▸ Information supplied:
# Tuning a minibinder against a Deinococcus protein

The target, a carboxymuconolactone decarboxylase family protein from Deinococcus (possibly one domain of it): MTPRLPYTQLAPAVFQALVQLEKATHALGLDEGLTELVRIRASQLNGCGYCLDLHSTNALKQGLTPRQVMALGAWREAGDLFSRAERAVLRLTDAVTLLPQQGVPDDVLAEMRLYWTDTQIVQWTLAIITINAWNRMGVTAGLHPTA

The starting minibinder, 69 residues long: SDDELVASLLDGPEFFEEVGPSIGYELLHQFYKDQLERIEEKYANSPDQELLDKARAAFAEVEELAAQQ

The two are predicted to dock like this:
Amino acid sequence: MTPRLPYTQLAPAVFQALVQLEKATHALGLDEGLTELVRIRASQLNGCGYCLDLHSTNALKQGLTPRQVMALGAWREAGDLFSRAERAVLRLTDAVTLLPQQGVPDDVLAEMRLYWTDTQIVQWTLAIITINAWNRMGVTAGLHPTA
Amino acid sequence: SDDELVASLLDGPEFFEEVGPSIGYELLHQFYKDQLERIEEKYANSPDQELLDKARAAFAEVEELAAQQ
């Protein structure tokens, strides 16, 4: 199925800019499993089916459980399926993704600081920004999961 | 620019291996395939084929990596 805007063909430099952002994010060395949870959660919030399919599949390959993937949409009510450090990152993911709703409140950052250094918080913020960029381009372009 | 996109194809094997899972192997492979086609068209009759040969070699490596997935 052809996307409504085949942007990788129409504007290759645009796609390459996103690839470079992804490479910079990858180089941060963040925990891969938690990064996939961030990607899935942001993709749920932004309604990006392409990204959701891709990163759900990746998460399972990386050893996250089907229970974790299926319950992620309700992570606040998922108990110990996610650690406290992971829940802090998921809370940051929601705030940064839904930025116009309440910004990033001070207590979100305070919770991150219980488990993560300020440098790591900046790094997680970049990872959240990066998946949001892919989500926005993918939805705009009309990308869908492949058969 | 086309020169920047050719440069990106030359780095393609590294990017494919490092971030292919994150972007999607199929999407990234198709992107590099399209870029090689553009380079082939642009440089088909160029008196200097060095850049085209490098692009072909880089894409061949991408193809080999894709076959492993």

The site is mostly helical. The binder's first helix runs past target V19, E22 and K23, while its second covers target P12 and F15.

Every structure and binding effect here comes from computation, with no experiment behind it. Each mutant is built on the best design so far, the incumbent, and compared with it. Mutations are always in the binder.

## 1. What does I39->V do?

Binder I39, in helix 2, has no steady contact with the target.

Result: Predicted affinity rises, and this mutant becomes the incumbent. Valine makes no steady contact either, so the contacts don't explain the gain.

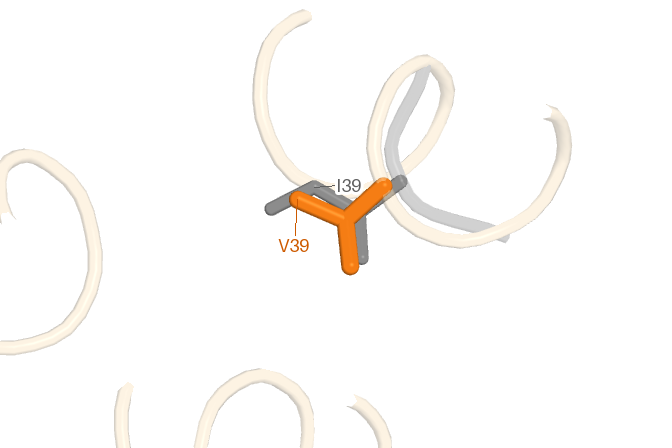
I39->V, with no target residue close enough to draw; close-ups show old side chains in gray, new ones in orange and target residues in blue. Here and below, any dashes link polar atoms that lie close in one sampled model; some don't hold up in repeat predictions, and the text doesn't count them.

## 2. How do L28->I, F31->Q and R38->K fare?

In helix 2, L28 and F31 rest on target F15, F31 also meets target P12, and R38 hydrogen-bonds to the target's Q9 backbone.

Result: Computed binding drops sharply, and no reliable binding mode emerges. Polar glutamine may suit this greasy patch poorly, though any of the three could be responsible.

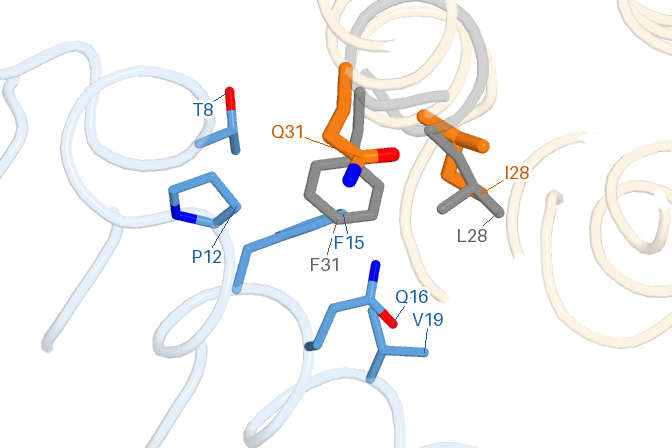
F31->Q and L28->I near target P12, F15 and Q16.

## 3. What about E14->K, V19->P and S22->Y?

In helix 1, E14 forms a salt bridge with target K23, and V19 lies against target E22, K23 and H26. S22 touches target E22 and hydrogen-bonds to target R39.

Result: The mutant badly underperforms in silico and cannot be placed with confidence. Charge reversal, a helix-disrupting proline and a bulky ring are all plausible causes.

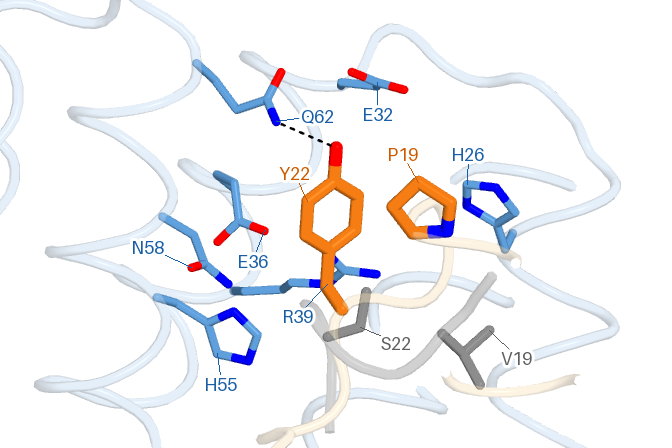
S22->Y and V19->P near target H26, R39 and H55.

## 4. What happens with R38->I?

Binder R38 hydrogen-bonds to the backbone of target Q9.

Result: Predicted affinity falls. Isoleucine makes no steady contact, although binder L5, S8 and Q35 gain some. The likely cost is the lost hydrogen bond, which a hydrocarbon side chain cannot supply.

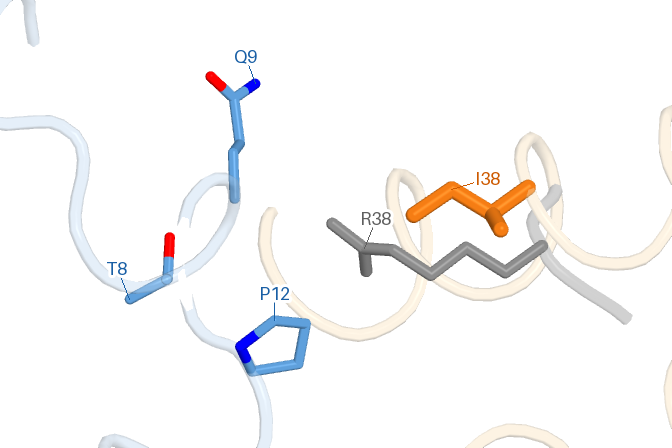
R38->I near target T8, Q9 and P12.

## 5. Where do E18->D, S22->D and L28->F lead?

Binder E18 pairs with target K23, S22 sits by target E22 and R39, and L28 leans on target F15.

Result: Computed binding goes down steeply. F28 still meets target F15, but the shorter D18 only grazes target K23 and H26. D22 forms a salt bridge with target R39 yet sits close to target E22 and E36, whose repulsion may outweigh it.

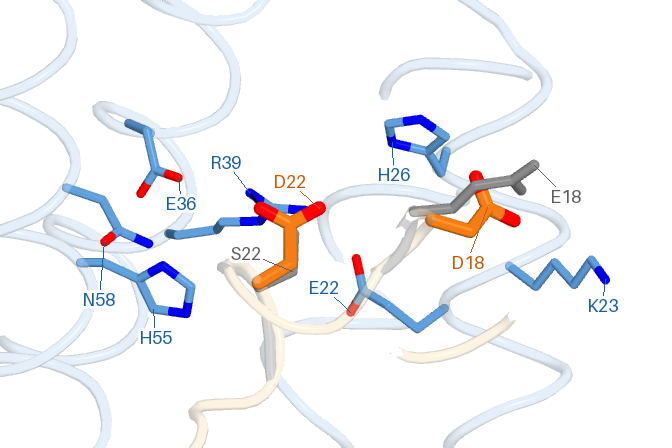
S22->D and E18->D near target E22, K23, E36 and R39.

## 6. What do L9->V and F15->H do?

▸ Work to complete: Print exactly, with no pictures, the lines above from the one that holds "S22->Y and V19->P" through the one that holds "## 5. Where", both of them included.

▸ Response below:
S22->Y and V19->P near target H26, R39 and H55.

## 4. What happens with R38->I?

Binder R38 hydrogen-bonds to the backbone of target Q9.

Result: Predicted affinity falls. Isoleucine makes no steady contact, although binder L5, S8 and Q35 gain some. The likely cost is the lost hydrogen bond, which a hydrocarbon side chain cannot supply.

R38->I near target T8, Q9 and P12.

## 5. Where do E18->D, S22->D and L28->F lead?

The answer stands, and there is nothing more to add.